The Sherman Antitrust Act (Sherman Act, July 2, 1890, ch. 647, 26 Stat. 209, 15 U.S.C. §§ 1–7) is a landmark federal statute on competition law passed by Congress in 1890. It prohibits certain business activities that reduce competition in the marketplace, and requires the United States federal government to investigate and pursue trusts, companies, and organizations suspected of being in violation. It was the first Federal statute to limit cartels and monopolies, and today still forms the basis for most antitrust litigation by the United States federal government. However, for the most part, politicians were unwilling to refer to the law until Theodore Roosevelt's presidency (1901–1909).
The Sherman Antitrust Act was named after its author, Senator John Sherman, an Ohio Republican, the chairman of the Senate Finance Committee, who was also Rockefeller's colleague. After being ratified in the Senate on April 8, 1890 by a vote of 51-1, the Sherman Act passed unanimously (242-0) in the House of Representatives on June 20, 1890, and was then signed into law by President Benjamin Harrison on July 2, 1890.
Despite its name the Act has fairly little to do with "trusts" in the ordinary sense of the term. Around the world, what U.S. lawmakers and attorneys call "antitrust" is more commonly known as "competition law." The purpose of the Act was, to quote Sherman:
"To protect the consumers by preventing arrangements designed, or which tend, to advance the cost of goods to the consumer".
It has since, more broadly, been used to oppose the combination of entities that could potentially harm competition, such as monopolies or cartels.
According to its authors, it was not intended to impact market gains obtained by honest means, by benefiting the consumer more than the competitors. Senator George Hoar of Massachusetts, another author of the Sherman act, said a person:
"...who merely by superior skill and intelligence...got the whole business because nobody could do it as well as he could was not a monopolist..(but was if) it involved something like the use of means which made it impossible for other persons to engage in fair competition"
Its reference to trusts today is anachronistic.

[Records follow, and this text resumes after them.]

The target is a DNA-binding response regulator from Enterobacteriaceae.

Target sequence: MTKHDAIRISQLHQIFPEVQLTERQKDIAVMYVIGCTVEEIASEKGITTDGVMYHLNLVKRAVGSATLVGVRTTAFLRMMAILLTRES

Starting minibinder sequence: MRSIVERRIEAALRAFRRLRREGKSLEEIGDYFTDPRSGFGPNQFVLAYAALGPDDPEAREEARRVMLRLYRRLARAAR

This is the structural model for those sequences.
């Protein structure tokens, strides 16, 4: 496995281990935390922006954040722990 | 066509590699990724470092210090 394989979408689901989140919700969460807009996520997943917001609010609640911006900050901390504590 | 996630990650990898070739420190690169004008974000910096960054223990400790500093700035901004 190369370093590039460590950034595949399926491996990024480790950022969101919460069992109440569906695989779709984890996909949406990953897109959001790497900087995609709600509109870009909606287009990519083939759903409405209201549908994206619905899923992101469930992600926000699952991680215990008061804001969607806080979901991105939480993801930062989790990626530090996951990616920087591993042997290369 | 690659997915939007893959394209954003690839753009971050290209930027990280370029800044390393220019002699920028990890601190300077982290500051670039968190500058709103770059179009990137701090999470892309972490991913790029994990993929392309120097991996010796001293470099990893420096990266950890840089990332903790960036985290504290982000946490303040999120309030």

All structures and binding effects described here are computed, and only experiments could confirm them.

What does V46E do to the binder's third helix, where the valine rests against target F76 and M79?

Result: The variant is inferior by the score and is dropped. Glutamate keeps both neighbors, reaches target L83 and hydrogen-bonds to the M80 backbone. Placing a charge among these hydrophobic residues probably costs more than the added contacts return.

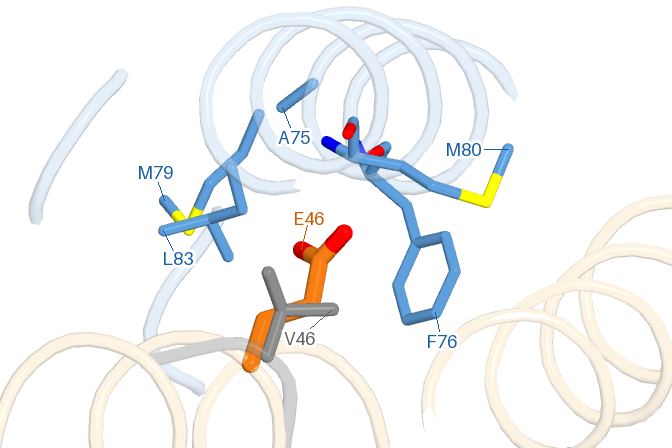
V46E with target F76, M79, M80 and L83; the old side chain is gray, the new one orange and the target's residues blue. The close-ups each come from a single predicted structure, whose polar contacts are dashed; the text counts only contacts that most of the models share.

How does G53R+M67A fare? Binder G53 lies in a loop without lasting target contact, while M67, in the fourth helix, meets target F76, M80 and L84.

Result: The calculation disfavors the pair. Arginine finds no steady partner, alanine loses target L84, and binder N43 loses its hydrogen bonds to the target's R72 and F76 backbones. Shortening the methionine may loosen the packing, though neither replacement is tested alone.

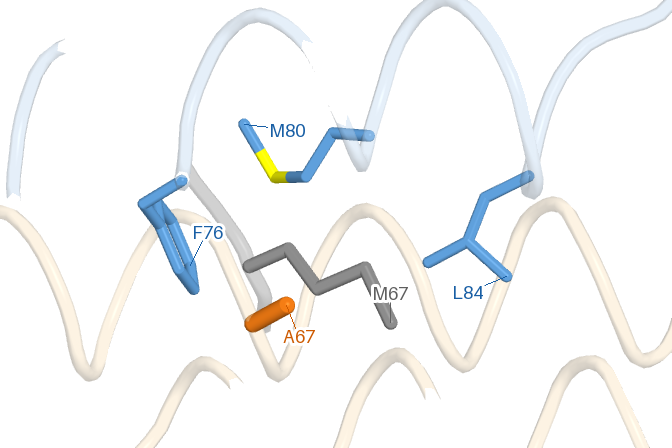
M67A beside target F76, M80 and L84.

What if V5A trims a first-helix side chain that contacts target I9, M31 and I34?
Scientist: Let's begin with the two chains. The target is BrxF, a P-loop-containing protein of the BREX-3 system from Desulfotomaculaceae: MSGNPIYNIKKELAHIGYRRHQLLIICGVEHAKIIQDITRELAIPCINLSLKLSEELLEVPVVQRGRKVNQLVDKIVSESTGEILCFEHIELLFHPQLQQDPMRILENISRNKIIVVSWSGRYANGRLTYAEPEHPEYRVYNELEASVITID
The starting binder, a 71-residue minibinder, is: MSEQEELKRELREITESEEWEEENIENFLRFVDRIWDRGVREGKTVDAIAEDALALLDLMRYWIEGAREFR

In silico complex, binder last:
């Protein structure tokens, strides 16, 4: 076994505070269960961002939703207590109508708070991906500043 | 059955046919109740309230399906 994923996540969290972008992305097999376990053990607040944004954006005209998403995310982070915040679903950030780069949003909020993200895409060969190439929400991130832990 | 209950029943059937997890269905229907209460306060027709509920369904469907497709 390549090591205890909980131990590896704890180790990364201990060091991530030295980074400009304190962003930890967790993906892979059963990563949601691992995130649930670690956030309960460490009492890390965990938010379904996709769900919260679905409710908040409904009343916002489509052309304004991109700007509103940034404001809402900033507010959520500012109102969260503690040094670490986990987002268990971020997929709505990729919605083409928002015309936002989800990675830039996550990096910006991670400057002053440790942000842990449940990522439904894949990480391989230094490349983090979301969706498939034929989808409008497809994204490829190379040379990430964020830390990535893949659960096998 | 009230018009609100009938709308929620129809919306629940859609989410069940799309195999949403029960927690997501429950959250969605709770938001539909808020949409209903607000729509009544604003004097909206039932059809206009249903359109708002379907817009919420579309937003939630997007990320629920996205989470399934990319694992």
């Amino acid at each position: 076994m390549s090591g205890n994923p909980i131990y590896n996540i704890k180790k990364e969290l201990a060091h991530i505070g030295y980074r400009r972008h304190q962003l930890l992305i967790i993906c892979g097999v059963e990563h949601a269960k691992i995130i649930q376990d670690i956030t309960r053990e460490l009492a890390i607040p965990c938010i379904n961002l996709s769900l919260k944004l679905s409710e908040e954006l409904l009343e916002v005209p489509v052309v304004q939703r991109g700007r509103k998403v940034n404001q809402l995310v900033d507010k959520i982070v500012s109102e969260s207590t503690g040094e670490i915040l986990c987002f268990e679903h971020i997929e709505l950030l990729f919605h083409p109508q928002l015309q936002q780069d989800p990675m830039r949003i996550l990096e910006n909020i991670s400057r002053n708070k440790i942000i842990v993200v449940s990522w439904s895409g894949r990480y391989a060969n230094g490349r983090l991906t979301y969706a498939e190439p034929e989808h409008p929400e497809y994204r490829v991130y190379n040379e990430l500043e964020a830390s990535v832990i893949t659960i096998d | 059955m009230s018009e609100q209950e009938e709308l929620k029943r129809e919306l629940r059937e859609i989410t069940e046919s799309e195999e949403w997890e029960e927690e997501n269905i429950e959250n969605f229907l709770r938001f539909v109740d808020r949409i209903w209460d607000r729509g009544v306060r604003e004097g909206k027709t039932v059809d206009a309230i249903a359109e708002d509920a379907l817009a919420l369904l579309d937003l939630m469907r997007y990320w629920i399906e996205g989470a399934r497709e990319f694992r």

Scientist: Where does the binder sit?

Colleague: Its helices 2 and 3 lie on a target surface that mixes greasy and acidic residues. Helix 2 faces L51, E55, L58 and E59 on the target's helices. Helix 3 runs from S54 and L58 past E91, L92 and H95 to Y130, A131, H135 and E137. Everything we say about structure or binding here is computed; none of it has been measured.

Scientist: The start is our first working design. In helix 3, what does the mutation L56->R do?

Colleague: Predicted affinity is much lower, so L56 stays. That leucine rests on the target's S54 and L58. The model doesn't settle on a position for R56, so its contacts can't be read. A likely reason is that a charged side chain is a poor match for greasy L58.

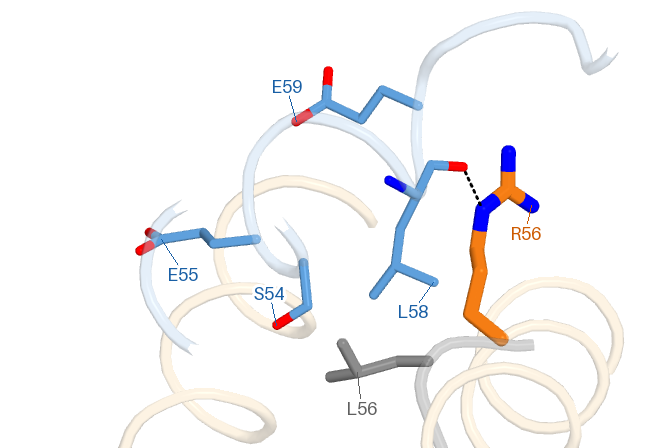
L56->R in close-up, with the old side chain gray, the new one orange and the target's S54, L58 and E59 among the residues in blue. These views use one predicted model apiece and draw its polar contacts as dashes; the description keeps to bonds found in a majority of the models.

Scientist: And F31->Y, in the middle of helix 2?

At the time of its passage, the trust was synonymous with monopolistic practice, because the trust was a popular way for monopolists to hold their businesses, and a way for cartel participants to create enforceable agreements.
In 1879, C. T. Dodd, an attorney for the Standard Oil Company of Ohio, devised a new type of trust agreement to overcome prohibitions in Ohio against corporations owning stock in other corporations. A trust is an otherwise neutral, centuries-old form of a contract whereby one party entrusts its property to a second party. The property is then used to benefit the first party.
The law attempts to prevent the artificial raising of prices by restriction of trade or supply. In other words, innocent monopoly, or monopoly achieved solely by merit, is perfectly legal, but acts by a monopolist to artificially preserve his status, or nefarious dealings to create a monopoly, are not. Put another way, it has sometimes been said that the purpose of the Sherman Act is not to protect competitors, but rather to protect competition and the competitive landscape. As explained by the U.S. Supreme Court in Spectrum Sports, Inc. v. McQuillan 506 U.S. 447 (1993),
"The purpose of the Act is not to protect businesses from the working of the market; it is to protect the public from the failure of the market. The law directs itself not against conduct which is competitive, even severely so, but against conduct which unfairly tends to destroy competition itself. This focus of U.S. competition law, on protection of competition rather than competitors, is not necessarily the only possible focus or purpose of competition law. For example, it has also been said that competition law in the European Union (EU) tends to protect the competitors in the marketplace, even at the expense of market efficiencies and consumers."